* _Collection entries_:
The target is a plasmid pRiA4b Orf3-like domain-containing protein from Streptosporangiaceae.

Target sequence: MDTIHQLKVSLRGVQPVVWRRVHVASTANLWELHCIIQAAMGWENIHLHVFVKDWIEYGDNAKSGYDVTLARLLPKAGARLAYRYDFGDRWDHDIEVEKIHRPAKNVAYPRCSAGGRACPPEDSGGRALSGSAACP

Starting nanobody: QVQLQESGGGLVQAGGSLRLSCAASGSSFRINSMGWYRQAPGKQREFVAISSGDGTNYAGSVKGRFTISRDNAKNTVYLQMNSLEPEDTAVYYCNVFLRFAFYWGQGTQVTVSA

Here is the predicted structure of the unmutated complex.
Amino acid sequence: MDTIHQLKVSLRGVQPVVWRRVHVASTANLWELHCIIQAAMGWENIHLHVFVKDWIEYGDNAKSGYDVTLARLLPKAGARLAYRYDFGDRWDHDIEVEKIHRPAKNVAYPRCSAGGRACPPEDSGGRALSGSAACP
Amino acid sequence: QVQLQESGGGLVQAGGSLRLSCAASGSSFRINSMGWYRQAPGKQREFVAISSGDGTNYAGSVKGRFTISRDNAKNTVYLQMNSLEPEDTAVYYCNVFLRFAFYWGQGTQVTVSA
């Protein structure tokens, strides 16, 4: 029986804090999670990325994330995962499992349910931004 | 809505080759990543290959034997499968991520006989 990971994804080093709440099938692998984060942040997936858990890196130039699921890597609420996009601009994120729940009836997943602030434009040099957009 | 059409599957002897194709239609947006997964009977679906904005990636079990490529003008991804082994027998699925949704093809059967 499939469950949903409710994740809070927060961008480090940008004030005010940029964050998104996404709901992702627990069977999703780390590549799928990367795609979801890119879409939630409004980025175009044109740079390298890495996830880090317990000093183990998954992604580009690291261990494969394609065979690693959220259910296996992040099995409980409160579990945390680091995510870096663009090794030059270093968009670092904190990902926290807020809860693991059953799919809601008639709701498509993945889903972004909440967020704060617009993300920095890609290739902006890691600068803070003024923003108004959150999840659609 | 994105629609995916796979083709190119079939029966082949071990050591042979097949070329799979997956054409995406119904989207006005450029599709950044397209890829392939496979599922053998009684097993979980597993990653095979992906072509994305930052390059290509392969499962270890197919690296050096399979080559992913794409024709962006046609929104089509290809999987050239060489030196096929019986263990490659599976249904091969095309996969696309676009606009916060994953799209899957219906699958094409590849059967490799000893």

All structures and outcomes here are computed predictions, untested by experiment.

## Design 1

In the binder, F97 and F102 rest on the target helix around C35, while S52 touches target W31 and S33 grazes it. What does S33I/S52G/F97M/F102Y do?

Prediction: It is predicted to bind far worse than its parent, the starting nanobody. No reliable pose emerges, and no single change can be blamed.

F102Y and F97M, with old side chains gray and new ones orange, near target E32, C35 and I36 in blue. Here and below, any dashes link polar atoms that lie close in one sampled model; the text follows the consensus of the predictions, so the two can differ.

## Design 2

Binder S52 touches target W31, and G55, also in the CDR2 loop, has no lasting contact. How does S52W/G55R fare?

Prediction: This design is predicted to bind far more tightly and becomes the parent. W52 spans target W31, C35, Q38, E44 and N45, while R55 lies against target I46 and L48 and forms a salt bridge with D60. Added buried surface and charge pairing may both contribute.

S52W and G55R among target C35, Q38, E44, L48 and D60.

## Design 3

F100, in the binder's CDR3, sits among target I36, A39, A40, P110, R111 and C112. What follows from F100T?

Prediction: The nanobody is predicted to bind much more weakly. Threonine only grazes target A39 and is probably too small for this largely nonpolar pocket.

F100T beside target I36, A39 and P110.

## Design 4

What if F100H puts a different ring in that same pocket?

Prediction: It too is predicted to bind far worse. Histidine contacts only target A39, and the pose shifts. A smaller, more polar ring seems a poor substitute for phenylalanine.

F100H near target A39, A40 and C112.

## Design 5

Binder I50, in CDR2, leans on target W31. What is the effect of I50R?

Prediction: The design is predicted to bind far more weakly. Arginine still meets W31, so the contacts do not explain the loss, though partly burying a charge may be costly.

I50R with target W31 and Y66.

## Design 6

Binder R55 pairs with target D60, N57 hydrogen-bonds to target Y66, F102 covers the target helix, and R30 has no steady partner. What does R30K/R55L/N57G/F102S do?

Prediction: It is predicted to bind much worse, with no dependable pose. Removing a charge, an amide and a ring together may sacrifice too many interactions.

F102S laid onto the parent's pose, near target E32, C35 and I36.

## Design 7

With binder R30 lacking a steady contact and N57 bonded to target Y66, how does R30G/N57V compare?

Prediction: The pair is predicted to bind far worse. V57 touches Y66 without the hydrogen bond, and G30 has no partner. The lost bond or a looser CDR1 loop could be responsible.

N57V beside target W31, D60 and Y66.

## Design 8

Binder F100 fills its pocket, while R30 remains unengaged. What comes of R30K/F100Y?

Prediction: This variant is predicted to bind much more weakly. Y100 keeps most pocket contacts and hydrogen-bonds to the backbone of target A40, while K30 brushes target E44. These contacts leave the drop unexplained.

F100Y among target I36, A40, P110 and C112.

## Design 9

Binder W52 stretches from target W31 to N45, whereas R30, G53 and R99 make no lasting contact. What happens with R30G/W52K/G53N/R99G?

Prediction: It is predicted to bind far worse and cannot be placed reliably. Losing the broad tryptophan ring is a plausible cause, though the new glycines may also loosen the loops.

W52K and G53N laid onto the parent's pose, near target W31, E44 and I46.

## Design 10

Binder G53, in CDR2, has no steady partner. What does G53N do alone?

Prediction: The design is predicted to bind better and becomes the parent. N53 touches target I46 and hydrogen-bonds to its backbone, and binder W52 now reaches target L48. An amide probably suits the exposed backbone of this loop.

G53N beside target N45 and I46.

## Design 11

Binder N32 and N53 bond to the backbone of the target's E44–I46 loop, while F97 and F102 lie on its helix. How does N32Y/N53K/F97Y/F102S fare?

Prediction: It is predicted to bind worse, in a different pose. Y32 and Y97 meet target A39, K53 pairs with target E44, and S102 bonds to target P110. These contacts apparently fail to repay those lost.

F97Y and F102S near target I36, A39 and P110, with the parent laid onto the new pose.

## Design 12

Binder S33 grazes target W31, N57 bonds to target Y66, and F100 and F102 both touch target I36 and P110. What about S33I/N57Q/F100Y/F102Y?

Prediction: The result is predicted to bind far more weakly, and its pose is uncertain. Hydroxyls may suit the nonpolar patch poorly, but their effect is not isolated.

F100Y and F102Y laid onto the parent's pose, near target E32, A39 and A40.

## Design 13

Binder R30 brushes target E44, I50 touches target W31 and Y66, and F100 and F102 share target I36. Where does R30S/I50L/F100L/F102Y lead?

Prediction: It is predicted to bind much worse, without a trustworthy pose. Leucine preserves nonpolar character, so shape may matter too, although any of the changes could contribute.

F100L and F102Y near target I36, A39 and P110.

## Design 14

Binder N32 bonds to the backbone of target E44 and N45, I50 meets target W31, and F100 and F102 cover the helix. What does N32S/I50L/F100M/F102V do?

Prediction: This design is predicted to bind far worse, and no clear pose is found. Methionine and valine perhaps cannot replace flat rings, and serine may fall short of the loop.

* _ASSIGNMENT_: The entries above hold a line with "Prediction: The design is predicted to bind better" and a later line with "## Design 14". Write out exactly those lines and all lines between, nothing more.

* _RESPONSE BELOW_:
Prediction: The design is predicted to bind better and becomes the parent. N53 touches target I46 and hydrogen-bonds to its backbone, and binder W52 now reaches target L48. An amide probably suits the exposed backbone of this loop.

G53N beside target N45 and I46.

## Design 11

Binder N32 and N53 bond to the backbone of the target's E44–I46 loop, while F97 and F102 lie on its helix. How does N32Y/N53K/F97Y/F102S fare?

Prediction: It is predicted to bind worse, in a different pose. Y32 and Y97 meet target A39, K53 pairs with target E44, and S102 bonds to target P110. These contacts apparently fail to repay those lost.

F97Y and F102S near target I36, A39 and P110, with the parent laid onto the new pose.

## Design 12

Binder S33 grazes target W31, N57 bonds to target Y66, and F100 and F102 both touch target I36 and P110. What about S33I/N57Q/F100Y/F102Y?

Prediction: The result is predicted to bind far more weakly, and its pose is uncertain. Hydroxyls may suit the nonpolar patch poorly, but their effect is not isolated.

F100Y and F102Y laid onto the parent's pose, near target E32, A39 and A40.

## Design 13

Binder R30 brushes target E44, I50 touches target W31 and Y66, and F100 and F102 share target I36. Where does R30S/I50L/F100L/F102Y lead?

Prediction: It is predicted to bind much worse, without a trustworthy pose. Leucine preserves nonpolar character, so shape may matter too, although any of the changes could contribute.

F100L and F102Y near target I36, A39 and P110.

## Design 14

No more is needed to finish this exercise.